→ **Listed records**:
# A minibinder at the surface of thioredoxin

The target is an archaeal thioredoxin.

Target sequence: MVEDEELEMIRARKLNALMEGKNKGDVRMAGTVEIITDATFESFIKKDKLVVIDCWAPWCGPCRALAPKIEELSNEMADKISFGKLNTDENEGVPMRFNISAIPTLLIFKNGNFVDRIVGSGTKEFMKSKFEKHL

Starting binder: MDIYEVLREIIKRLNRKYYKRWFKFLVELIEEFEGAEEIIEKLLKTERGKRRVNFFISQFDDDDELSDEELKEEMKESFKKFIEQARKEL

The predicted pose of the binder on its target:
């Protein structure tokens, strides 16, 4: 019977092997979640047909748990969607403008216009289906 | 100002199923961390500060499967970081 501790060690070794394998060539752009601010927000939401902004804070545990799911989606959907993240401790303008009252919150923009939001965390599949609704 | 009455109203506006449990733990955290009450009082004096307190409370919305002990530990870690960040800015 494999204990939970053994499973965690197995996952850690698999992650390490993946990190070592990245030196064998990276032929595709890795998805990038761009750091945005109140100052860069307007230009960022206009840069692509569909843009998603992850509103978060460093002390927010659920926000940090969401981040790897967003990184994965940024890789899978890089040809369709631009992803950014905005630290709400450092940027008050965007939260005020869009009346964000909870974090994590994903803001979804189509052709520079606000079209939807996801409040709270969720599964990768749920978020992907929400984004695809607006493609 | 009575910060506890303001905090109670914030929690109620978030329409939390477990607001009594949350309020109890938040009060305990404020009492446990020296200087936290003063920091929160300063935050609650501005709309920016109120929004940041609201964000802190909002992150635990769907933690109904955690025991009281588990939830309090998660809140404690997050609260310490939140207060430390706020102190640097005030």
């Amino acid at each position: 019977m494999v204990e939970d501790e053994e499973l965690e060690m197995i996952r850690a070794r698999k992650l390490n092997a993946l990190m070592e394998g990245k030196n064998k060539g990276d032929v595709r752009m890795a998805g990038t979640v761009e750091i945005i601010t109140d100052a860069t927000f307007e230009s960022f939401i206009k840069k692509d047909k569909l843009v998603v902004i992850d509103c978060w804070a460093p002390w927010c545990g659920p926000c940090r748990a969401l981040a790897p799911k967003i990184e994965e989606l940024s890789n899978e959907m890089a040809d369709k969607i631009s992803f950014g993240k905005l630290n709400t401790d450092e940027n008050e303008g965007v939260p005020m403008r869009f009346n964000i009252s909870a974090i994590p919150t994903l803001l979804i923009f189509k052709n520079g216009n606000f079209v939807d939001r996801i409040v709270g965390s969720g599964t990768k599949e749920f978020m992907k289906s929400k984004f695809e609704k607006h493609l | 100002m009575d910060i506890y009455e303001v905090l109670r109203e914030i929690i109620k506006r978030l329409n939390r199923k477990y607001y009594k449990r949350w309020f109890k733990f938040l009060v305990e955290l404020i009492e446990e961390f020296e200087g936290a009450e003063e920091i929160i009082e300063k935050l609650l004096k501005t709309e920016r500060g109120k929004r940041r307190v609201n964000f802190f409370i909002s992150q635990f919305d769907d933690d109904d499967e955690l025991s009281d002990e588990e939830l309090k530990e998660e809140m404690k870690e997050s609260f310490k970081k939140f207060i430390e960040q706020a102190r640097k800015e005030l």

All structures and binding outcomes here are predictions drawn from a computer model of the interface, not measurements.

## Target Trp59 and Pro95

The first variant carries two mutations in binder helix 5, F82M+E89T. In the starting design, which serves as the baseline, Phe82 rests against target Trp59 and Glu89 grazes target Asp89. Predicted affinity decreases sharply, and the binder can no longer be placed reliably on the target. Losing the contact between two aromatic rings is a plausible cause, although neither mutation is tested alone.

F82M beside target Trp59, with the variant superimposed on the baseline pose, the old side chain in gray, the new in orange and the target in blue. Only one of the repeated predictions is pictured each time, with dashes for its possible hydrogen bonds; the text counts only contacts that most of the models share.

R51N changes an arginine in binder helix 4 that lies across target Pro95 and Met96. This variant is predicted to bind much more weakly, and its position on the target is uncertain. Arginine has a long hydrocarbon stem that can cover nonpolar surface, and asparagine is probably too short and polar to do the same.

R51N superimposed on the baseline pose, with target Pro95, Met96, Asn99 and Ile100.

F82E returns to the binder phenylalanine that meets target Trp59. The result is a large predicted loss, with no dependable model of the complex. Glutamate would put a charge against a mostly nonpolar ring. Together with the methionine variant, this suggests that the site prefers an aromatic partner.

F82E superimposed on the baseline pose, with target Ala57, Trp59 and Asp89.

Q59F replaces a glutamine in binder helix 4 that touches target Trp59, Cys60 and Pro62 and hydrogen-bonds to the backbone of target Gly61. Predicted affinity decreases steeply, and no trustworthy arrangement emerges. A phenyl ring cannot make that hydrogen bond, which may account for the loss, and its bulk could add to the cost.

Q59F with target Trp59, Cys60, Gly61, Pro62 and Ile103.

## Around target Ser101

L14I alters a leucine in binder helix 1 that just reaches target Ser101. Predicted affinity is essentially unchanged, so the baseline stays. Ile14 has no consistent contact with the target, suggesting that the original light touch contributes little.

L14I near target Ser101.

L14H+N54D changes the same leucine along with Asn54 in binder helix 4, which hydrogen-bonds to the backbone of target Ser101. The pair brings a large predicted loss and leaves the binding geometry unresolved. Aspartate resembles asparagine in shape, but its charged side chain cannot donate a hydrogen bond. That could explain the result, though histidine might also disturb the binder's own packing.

→ **Task prompt**:
Please return every line in the data that includes the string "side".

→ **Written solution**:
F82M beside target Trp59, with the variant superimposed on the baseline pose, the old side chain in gray, the new in orange and the target in blue. Only one of the repeated predictions is pictured each time, with dashes for its possible hydrogen bonds; the text counts only contacts that most of the models share.
L14H+N54D changes the same leucine along with Asn54 in binder helix 4, which hydrogen-bonds to the backbone of target Ser101. The pair brings a large predicted loss and leaves the binding geometry unresolved. Aspartate resembles asparagine in shape, but its charged side chain cannot donate a hydrogen bond. That could explain the result, though histidine might also disturb the binder's own packing.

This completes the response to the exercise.